==== SOURCE INFORMATION

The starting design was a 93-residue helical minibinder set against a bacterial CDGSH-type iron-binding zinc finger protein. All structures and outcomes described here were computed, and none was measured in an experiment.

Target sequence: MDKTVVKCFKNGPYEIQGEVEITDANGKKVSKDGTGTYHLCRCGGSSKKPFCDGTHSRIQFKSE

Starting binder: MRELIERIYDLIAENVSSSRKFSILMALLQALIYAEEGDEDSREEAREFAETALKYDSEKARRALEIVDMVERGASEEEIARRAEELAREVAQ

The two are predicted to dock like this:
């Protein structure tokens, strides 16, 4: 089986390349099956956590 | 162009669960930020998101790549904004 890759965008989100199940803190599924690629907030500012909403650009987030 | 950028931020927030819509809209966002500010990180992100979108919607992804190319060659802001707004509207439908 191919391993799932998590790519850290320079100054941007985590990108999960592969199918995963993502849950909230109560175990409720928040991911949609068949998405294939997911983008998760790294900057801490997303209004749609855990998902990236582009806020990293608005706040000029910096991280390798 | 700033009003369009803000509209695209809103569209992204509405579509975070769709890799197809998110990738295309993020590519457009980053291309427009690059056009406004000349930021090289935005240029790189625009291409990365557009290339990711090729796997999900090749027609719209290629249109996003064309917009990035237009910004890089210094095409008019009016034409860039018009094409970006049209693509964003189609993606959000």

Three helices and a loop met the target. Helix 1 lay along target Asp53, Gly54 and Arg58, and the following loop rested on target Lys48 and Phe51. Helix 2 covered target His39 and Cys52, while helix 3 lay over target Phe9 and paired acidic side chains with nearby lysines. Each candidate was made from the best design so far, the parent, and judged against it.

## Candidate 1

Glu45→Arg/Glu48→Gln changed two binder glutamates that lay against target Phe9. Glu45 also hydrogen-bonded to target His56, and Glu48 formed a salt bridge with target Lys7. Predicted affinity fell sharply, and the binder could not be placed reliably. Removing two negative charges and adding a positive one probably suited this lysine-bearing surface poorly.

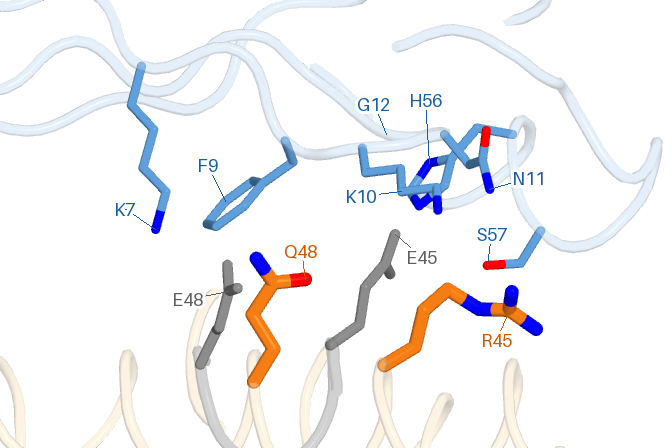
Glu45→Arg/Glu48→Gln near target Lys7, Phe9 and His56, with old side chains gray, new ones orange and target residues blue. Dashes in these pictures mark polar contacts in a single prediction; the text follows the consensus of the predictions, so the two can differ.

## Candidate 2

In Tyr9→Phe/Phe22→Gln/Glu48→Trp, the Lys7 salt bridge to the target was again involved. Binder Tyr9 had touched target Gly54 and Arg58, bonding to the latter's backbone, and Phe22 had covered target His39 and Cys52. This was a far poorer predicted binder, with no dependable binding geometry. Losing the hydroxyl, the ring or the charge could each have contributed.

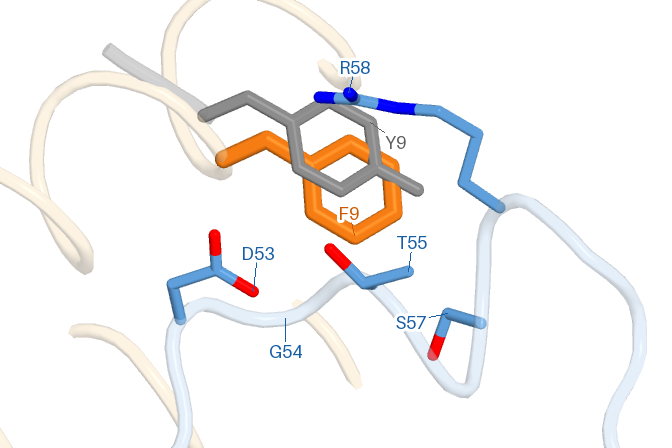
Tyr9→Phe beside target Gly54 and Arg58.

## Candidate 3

========

Each entry, start to finish, goes into your copy exactly; the pictures stay out.

The starting design was a 93-residue helical minibinder set against a bacterial CDGSH-type iron-binding zinc finger protein. All structures and outcomes described here were computed, and none was measured in an experiment.

Target sequence: MDKTVVKCFKNGPYEIQGEVEITDANGKKVSKDGTGTYHLCRCGGSSKKPFCDGTHSRIQFKSE

Starting binder: MRELIERIYDLIAENVSSSRKFSILMALLQALIYAEEGDEDSREEAREFAETALKYDSEKARRALEIVDMVERGASEEEIARRAEELAREVAQ

The two are predicted to dock like this:
């Protein structure tokens, strides 16, 4: 089986390349099956956590 | 162009669960930020998101790549904004 890759965008989100199940803190599924690629907030500012909403650009987030 | 950028931020927030819509809209966002500010990180992100979108919607992804190319060659802001707004509207439908 191919391993799932998590790519850290320079100054941007985590990108999960592969199918995963993502849950909230109560175990409720928040991911949609068949998405294939997911983008998760790294900057801490997303209004749609855990998902990236582009806020990293608005706040000029910096991280390798 | 700033009003369009803000509209695209809103569209992204509405579509975070769709890799197809998110990738295309993020590519457009980053291309427009690059056009406004000349930021090289935005240029790189625009291409990365557009290339990711090729796997999900090749027609719209290629249109996003064309917009990035237009910004890089210094095409008019009016034409860039018009094409970006049209693509964003189609993606959000």

Three helices and a loop met the target. Helix 1 lay along target Asp53, Gly54 and Arg58, and the following loop rested on target Lys48 and Phe51. Helix 2 covered target His39 and Cys52, while helix 3 lay over target Phe9 and paired acidic side chains with nearby lysines. Each candidate was made from the best design so far, the parent, and judged against it.

## Candidate 1

Glu45→Arg/Glu48→Gln changed two binder glutamates that lay against target Phe9. Glu45 also hydrogen-bonded to target His56, and Glu48 formed a salt bridge with target Lys7. Predicted affinity fell sharply, and the binder could not be placed reliably. Removing two negative charges and adding a positive one probably suited this lysine-bearing surface poorly.

Glu45→Arg/Glu48→Gln near target Lys7, Phe9 and His56, with old side chains gray, new ones orange and target residues blue. Dashes in these pictures mark polar contacts in a single prediction; the text follows the consensus of the predictions, so the two can differ.

## Candidate 2

In Tyr9→Phe/Phe22→Gln/Glu48→Trp, the Lys7 salt bridge to the target was again involved. Binder Tyr9 had touched target Gly54 and Arg58, bonding to the latter's backbone, and Phe22 had covered target His39 and Cys52. This was a far poorer predicted binder, with no dependable binding geometry. Losing the hydroxyl, the ring or the charge could each have contributed.

Tyr9→Phe beside target Gly54 and Arg58.

## Candidate 3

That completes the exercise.